Я дивилась. Такое простенькое создание, казалось бы! Мешочек и два отверстия, большое и маленькое. Молчит, когда набит едой, кричит, когда пуст. Всего-то! Оборот происходит в течение полутора часов, если не меньше. И вот за четыре дня это существо все уразумело, приспособилось к обстоятельствам. Он был сильнее, чем я думала. Он был разумен и перекликался с летающими мимо балкона птицами. Однажды, когда я его несла в дом покормить, воробей, летевший на зов, ударился о стекло. Я тут же вынесла птенца, но птица не вернулась. Я поражалась силе жизни в этом маленьком, легко остывающем комочке. Но я переоценила эту силу.
На шестой день испортилась погода. Ночью шел дождь. Птенец проснулся поздно и голос подал слабо. Как нарочно, остыли трубы горячего водоснабжения. Птенец был как будто сонным и ел мало. Я вынесла его на балкон, потому что там он всегда становился веселее. Прошло около часа. Я спохватилась: что-то он молчит!? На балконе меня встретил холод. Птенец был тоже холодный, но живой. Жизнь в нем еще теплилась. Я помчалась на кухню, где, к счастью, был горячий чайник, укутала птенца и положила на крышку. Скоро он согрелся и зачирикал из кулька. Я дала ему хлеба и льняного семени. Ничего другого на тот момент у меня в доме не было. Давать ему яйцо побоялась. Накануне вечером моя знакомая сказала мне, что от яйца, в особенности от желтка, птенец может ослепнуть. Ловить для него насекомых оказалось делом нелегким. Тут очень бы пригодился Вова. Я только посочувствовала мамам-птичкам и сделала открытие: в городе мало насекомых, а в деревне травы просто кишат ими. Сколько узнаешь, однако, взяв на воспитание птенца! Удостоверившись, что он ожил, я положила его в чистое гнездо и пошла на базар. Я отсутствовала менее часа. А когда вернулась, мой птенец уже остыл. Похолодание в августе, перерыв в подаче горячей воды, мое недомыслие погубили его. Я расстроилась. Мне бы его оставить на чайнике, чайник укутать в шаль. Я ругала себя за толстокожесть. Как грубы наши человеческие ощущения в сравнении с чувствительностью птиц!
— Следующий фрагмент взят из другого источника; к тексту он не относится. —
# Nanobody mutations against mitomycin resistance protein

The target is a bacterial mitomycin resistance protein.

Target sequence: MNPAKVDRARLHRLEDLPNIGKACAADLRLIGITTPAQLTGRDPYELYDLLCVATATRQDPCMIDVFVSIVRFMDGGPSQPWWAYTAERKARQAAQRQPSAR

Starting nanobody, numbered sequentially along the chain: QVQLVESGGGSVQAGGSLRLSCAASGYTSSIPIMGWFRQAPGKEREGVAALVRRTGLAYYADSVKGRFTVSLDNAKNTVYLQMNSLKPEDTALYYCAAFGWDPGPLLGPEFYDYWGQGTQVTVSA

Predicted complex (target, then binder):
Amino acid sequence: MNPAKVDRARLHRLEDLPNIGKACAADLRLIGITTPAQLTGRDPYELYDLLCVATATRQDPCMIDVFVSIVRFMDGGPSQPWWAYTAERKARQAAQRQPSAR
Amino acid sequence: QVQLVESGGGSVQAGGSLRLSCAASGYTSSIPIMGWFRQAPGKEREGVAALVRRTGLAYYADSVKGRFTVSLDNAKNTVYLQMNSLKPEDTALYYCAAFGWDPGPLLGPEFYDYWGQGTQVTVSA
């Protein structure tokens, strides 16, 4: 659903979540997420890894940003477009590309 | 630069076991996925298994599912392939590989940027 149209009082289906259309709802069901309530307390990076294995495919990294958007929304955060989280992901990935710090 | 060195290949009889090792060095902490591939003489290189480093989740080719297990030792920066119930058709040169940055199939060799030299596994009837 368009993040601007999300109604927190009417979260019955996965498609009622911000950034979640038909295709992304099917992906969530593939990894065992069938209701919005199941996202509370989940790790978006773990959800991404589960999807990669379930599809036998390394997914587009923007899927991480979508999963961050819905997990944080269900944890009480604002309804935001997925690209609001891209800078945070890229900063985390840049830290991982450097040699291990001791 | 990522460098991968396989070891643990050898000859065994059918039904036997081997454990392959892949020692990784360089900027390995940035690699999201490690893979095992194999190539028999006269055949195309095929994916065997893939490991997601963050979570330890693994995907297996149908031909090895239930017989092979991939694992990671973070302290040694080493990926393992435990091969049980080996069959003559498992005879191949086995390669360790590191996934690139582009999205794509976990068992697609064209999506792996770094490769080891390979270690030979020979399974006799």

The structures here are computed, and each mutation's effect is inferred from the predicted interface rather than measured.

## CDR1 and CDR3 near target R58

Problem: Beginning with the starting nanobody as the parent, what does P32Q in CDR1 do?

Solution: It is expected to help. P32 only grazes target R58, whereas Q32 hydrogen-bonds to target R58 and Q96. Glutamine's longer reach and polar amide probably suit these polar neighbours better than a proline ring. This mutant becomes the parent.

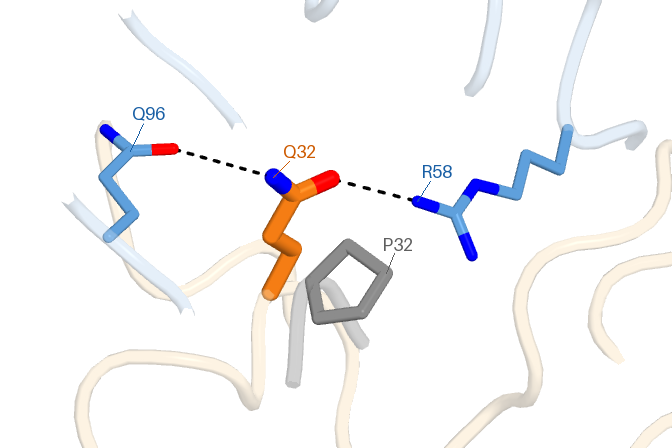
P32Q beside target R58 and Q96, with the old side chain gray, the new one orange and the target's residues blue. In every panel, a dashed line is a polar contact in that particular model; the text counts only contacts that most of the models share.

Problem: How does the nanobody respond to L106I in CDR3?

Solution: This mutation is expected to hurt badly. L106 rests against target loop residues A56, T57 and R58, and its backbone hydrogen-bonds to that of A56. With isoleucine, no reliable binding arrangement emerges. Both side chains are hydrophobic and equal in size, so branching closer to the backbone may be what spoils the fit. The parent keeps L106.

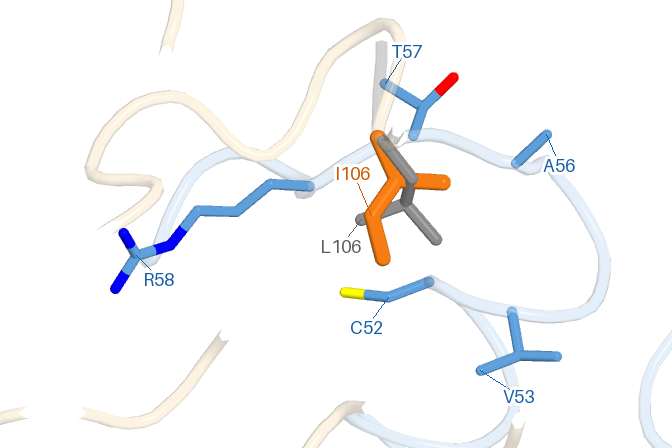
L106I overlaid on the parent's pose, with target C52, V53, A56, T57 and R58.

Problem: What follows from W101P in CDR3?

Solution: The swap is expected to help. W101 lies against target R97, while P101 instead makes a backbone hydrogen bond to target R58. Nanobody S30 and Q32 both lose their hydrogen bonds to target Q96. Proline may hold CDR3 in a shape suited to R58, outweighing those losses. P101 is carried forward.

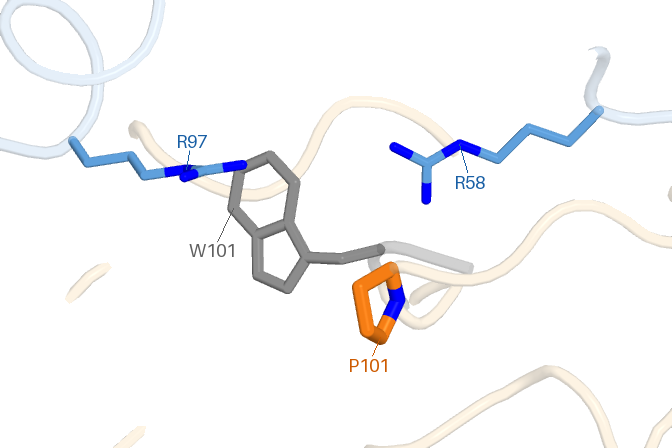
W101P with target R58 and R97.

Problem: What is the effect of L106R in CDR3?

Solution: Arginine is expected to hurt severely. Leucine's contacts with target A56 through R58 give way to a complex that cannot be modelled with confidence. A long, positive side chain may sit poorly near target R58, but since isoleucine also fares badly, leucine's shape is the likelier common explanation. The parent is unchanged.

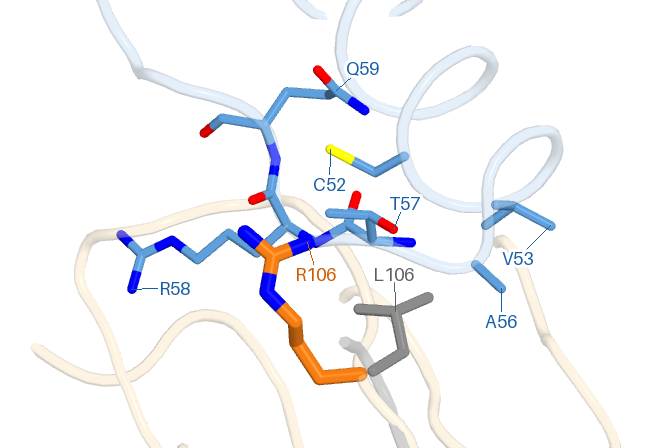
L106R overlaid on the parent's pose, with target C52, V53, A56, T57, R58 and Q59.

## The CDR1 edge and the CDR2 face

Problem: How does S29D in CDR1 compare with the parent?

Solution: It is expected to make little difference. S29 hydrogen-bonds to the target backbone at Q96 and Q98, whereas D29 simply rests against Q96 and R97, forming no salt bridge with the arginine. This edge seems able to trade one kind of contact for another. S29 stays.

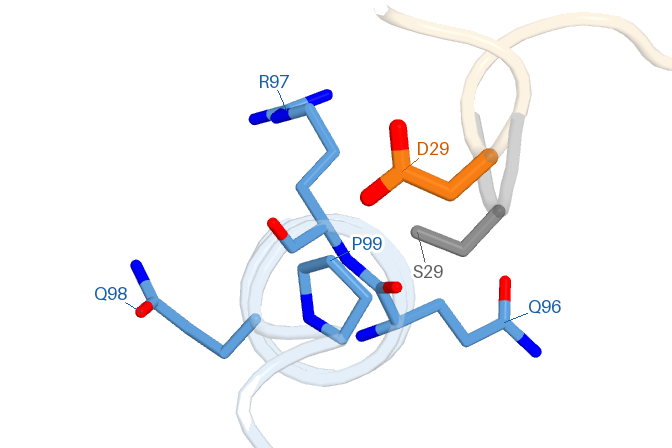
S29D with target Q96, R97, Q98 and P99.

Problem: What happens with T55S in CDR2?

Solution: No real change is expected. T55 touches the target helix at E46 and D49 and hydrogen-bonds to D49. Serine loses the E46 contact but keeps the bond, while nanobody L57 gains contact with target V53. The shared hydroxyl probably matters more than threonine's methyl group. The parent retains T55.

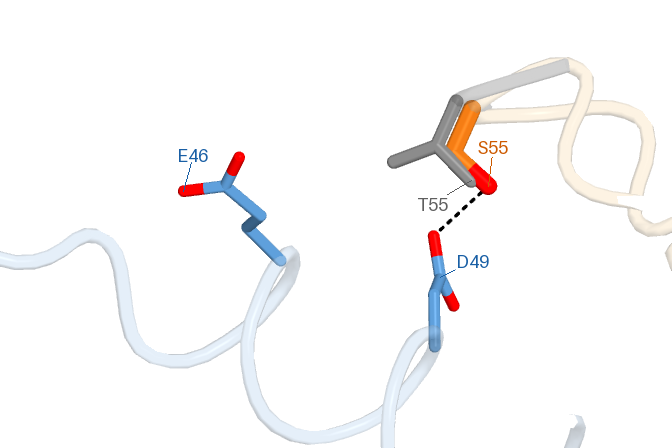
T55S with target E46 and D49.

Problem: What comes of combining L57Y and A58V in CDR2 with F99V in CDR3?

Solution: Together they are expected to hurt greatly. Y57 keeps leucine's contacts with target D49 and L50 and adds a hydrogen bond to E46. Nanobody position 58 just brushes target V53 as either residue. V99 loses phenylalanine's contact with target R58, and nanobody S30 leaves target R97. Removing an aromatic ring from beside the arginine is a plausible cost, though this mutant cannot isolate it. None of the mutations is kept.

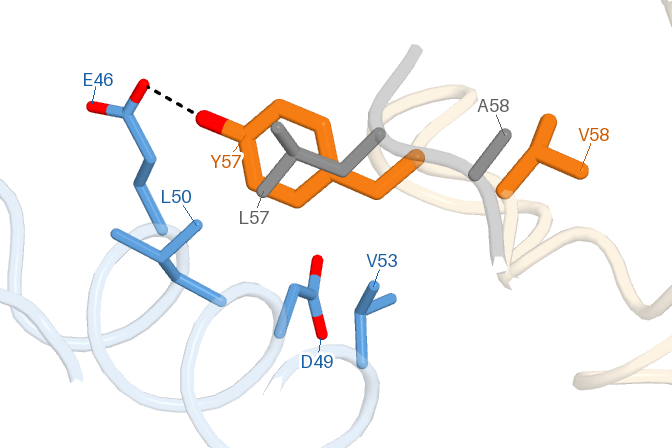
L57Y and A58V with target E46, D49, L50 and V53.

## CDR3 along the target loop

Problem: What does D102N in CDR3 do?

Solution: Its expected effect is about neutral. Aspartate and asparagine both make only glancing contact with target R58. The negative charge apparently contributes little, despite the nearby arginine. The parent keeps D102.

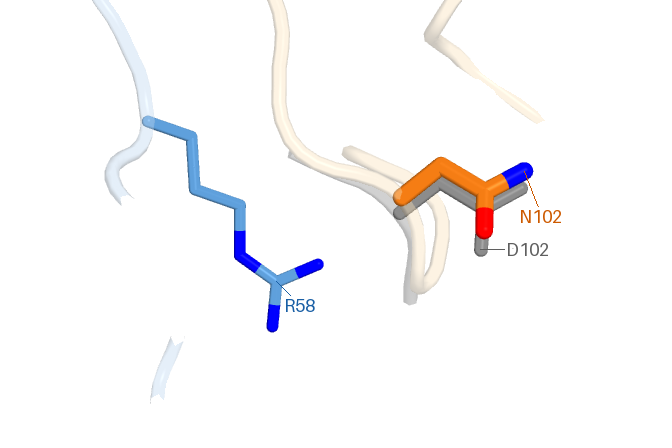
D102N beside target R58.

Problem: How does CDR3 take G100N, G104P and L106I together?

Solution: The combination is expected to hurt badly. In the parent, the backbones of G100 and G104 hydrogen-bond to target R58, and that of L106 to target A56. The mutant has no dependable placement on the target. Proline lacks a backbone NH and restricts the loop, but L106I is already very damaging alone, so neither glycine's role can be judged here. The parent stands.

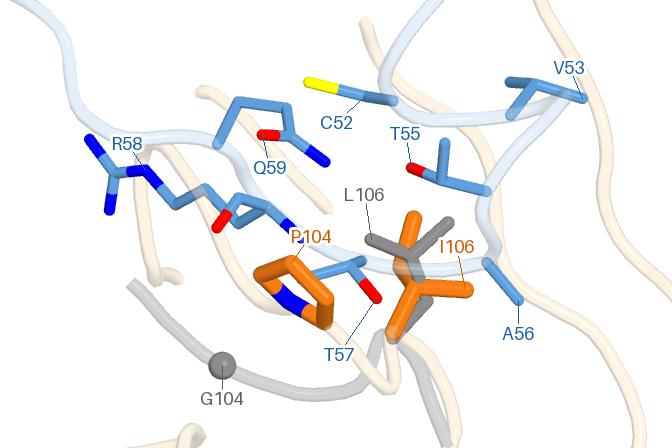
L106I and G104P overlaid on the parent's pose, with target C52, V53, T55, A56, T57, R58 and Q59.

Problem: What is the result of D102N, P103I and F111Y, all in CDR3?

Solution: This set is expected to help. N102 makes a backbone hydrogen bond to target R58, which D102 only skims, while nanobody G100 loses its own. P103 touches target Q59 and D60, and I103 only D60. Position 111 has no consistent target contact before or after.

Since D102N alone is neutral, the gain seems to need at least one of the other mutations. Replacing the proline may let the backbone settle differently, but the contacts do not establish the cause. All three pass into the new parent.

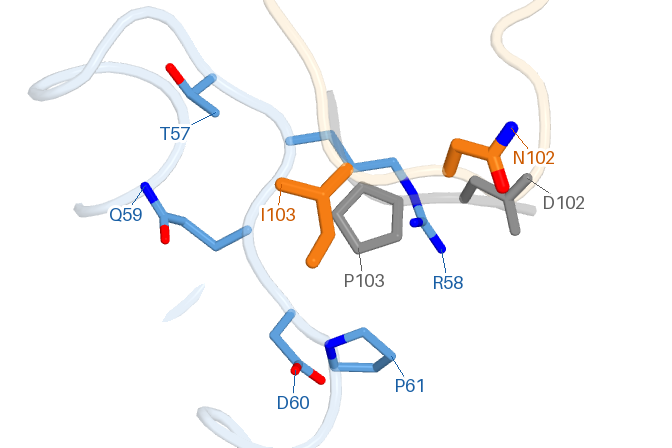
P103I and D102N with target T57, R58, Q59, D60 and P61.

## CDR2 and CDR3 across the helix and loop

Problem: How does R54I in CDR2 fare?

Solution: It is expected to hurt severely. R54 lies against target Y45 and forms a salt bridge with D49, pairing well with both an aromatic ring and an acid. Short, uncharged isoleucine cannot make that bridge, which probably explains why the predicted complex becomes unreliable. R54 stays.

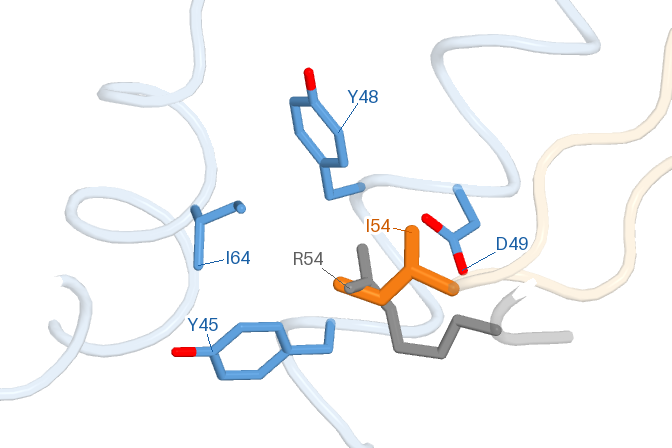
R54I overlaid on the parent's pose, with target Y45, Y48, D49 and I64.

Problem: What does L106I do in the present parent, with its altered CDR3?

Теперь мне не хватало надоедавшего, ежечасно требовавшего к себе внимания птенца. День померк. Меня мучило чувство вины. Я успела полюбить это существо. А еще я не знала, что скажу внуку. Он приехал и первый его вопрос был о птенце. Не слишком склонный оправдывать, на этот раз он был великодушен. Выслушал подробности о днях маленькой жизни, погрустил вместе со мной, пожалел, что мы его не вырастили, осведомился, достойно ли я птенца похоронила. И своим пониманием и сочувствием снял тяжесть с моей души. Может быть, сказал он, мы спасем какого-нибудь другого птенца, имея этот горький опыт.